Information Start Marker

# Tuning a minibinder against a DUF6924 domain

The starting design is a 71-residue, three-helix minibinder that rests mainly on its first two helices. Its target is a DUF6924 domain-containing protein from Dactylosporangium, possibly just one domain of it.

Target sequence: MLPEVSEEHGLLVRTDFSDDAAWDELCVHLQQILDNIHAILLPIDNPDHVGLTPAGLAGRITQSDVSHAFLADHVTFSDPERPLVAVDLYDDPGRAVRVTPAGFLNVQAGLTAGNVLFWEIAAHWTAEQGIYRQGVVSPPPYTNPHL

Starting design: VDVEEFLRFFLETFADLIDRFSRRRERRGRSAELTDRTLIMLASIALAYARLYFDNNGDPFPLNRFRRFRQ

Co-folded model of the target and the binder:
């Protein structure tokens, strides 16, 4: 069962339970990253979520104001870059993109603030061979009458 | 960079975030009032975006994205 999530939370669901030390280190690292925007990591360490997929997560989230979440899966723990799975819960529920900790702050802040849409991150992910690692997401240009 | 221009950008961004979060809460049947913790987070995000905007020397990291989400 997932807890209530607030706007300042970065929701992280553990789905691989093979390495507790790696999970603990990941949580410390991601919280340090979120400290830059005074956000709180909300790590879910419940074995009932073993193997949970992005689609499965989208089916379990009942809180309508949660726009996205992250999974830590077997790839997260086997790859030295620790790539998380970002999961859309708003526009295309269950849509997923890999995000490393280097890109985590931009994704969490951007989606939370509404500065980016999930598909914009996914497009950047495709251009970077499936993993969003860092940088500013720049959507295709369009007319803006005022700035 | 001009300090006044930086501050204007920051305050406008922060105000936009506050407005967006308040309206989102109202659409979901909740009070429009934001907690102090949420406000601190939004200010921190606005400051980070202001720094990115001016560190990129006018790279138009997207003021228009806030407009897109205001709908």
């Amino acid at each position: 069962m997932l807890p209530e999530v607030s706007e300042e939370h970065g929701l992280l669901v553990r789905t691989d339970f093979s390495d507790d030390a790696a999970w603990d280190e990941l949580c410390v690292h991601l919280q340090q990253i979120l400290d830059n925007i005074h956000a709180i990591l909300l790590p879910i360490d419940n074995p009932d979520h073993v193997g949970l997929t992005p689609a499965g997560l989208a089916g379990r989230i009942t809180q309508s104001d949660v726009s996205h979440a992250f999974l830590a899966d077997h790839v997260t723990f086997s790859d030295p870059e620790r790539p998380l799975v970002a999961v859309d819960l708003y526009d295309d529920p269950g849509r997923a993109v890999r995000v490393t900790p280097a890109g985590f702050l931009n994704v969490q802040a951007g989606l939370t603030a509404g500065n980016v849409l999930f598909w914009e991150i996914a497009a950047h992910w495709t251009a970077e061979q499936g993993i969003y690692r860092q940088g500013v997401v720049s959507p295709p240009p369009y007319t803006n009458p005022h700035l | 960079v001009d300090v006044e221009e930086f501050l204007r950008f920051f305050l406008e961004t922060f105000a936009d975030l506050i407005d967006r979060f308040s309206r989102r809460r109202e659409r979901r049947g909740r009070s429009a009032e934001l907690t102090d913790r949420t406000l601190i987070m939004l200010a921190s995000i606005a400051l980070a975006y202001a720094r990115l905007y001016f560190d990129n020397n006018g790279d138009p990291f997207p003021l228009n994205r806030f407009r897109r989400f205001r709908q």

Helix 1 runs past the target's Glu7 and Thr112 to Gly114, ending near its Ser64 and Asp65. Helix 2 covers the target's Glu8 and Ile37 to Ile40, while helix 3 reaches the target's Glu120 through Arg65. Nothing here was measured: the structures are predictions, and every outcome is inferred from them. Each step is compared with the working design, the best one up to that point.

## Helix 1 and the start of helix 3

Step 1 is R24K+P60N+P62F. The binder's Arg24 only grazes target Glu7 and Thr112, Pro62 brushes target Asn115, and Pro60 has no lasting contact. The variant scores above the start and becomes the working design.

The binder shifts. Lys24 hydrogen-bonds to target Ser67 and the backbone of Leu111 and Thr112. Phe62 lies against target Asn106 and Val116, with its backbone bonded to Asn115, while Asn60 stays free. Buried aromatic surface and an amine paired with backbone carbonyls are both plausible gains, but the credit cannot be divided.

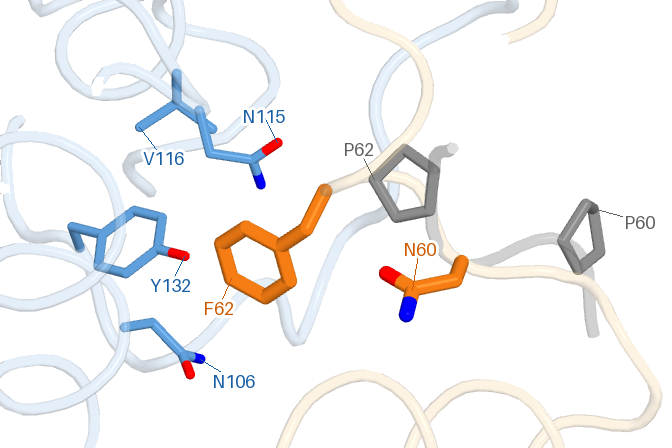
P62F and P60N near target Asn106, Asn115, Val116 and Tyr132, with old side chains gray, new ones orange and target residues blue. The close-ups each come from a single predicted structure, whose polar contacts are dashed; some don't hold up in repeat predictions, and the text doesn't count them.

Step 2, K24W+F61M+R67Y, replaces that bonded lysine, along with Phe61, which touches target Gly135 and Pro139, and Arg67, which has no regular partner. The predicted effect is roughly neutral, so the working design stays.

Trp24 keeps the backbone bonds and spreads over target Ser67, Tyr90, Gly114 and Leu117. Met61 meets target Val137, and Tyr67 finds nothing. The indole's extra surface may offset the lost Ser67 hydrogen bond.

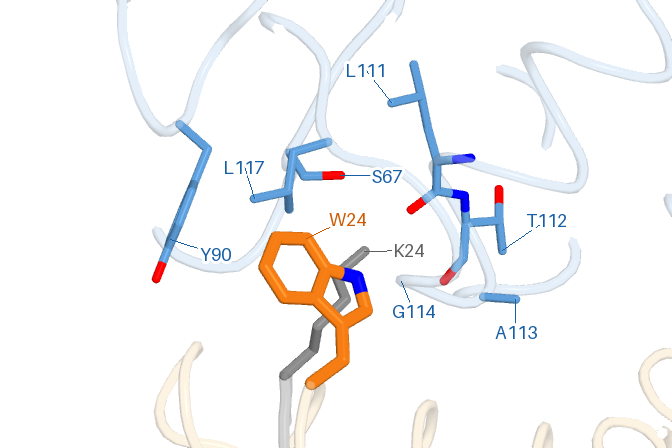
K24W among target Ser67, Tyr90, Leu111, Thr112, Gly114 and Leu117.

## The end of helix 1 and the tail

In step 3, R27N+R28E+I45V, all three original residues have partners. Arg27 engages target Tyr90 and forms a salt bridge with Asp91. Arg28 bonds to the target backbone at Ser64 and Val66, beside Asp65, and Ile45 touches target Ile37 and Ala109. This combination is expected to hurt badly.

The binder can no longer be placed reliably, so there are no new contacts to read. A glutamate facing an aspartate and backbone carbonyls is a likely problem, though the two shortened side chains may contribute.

Information End Marker

_What the task requires:_
Each line above that contains the word "stays" should be copied.

_Response:_
The binder shifts. Lys24 hydrogen-bonds to target Ser67 and the backbone of Leu111 and Thr112. Phe62 lies against target Asn106 and Val116, with its backbone bonded to Asn115, while Asn60 stays free. Buried aromatic surface and an amine paired with backbone carbonyls are both plausible gains, but the credit cannot be divided.
Step 2, K24W+F61M+R67Y, replaces that bonded lysine, along with Phe61, which touches target Gly135 and Pro139, and Arg67, which has no regular partner. The predicted effect is roughly neutral, so the working design stays.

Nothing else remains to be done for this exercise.